[DESCRIPTION OF THE TASK]: Take from the entries below the stretch from the line with "Problem: Is the variant" through the line with "L58I near the", and return it exactly, leaving the pictures out.

[RECORDS]:
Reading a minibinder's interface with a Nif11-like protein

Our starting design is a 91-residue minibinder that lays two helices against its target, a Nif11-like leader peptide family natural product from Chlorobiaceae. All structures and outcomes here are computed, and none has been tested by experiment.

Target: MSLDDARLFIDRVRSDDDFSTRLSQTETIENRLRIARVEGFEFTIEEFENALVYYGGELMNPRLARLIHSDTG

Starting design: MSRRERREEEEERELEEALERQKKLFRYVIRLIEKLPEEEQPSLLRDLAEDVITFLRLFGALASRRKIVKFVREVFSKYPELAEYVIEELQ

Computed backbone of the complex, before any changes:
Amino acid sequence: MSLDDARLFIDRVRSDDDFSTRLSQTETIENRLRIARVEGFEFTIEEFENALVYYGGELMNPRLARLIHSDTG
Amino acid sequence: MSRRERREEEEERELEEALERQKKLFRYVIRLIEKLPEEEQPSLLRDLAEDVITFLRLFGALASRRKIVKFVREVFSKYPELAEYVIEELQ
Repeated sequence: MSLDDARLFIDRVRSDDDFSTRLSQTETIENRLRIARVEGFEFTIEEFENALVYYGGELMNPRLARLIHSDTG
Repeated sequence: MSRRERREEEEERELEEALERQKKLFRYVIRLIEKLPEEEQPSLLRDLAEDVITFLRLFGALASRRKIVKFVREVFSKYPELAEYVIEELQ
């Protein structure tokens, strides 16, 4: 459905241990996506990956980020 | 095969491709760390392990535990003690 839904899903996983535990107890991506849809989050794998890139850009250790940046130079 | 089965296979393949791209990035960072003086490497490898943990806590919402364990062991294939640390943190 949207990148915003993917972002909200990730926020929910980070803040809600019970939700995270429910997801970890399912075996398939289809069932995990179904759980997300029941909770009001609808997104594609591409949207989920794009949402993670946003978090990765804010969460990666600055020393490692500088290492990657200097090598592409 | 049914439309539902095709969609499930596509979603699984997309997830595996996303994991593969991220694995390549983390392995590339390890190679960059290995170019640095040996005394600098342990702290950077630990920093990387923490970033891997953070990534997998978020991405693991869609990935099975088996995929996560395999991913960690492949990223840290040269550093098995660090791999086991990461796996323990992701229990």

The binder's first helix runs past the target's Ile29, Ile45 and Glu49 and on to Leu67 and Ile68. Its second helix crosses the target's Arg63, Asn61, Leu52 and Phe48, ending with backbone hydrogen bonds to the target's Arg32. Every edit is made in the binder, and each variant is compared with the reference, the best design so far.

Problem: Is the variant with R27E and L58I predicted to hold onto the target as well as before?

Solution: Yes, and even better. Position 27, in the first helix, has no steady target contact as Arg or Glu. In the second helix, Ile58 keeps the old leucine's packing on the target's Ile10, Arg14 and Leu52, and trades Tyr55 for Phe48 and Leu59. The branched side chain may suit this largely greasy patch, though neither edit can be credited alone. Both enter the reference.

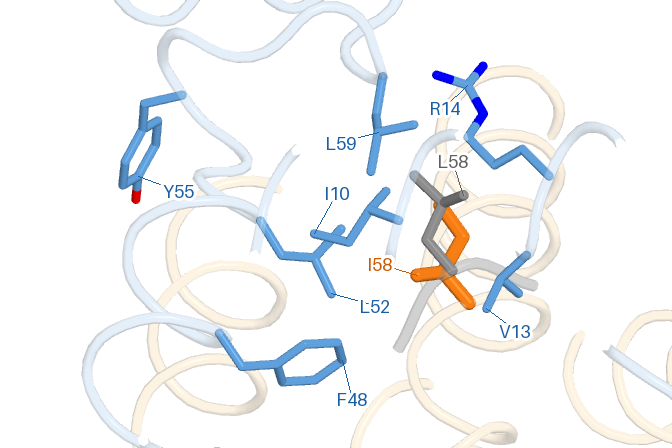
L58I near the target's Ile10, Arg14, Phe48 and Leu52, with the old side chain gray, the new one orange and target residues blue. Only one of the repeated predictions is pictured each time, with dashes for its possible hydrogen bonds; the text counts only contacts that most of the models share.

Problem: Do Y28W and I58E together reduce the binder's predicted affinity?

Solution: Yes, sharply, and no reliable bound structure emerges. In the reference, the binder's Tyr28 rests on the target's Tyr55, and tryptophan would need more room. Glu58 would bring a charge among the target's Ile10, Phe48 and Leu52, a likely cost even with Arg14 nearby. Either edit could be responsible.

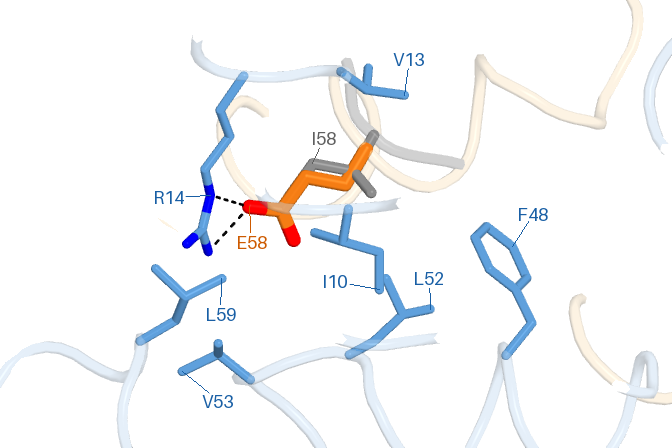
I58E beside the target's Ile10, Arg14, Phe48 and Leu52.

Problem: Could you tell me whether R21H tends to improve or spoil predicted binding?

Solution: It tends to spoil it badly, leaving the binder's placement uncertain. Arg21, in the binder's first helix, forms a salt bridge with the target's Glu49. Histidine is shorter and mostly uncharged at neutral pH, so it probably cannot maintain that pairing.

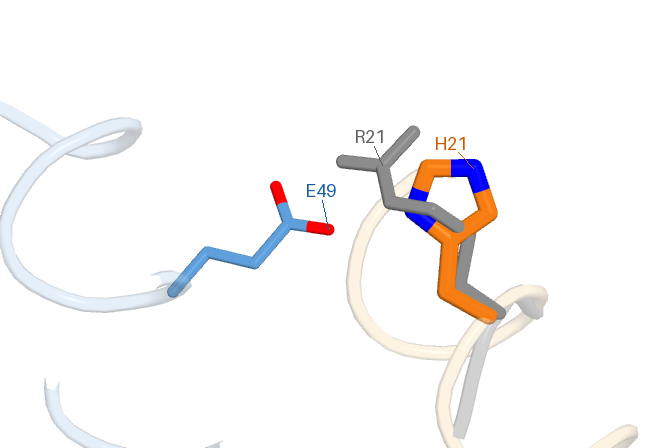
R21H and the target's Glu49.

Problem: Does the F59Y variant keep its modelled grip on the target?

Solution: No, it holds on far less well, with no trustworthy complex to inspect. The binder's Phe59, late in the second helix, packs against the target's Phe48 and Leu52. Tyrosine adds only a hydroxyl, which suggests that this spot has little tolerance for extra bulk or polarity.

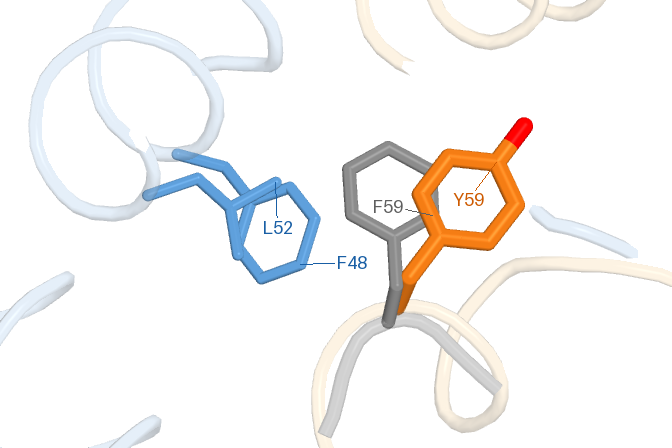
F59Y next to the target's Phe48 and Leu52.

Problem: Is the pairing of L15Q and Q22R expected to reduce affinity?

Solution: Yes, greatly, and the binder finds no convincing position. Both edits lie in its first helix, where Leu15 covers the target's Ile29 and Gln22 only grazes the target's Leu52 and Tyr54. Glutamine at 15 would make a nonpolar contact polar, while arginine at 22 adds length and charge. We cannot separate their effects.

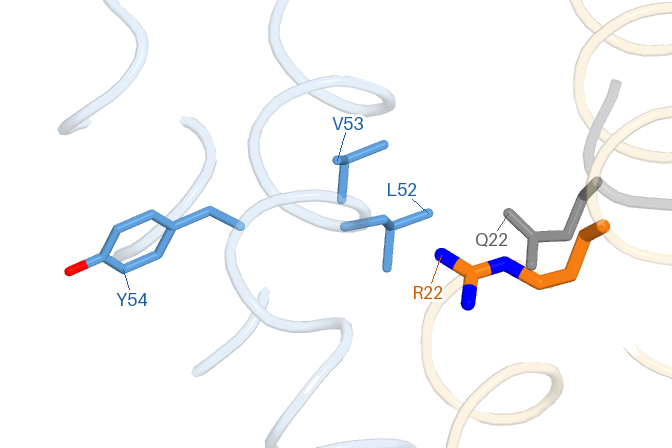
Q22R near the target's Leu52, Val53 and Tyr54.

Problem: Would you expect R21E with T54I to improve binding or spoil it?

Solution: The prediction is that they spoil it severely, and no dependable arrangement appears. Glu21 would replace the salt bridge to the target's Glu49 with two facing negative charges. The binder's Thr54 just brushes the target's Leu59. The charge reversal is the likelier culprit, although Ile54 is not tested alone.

[PROBLEM SOLUTION]:
Problem: Is the variant with R27E and L58I predicted to hold onto the target as well as before?

Solution: Yes, and even better. Position 27, in the first helix, has no steady target contact as Arg or Glu. In the second helix, Ile58 keeps the old leucine's packing on the target's Ile10, Arg14 and Leu52, and trades Tyr55 for Phe48 and Leu59. The branched side chain may suit this largely greasy patch, though neither edit can be credited alone. Both enter the reference.

L58I near the target's Ile10, Arg14, Phe48 and Leu52, with the old side chain gray, the new one orange and target residues blue. Only one of the repeated predictions is pictured each time, with dashes for its possible hydrogen bonds; the text counts only contacts that most of the models share.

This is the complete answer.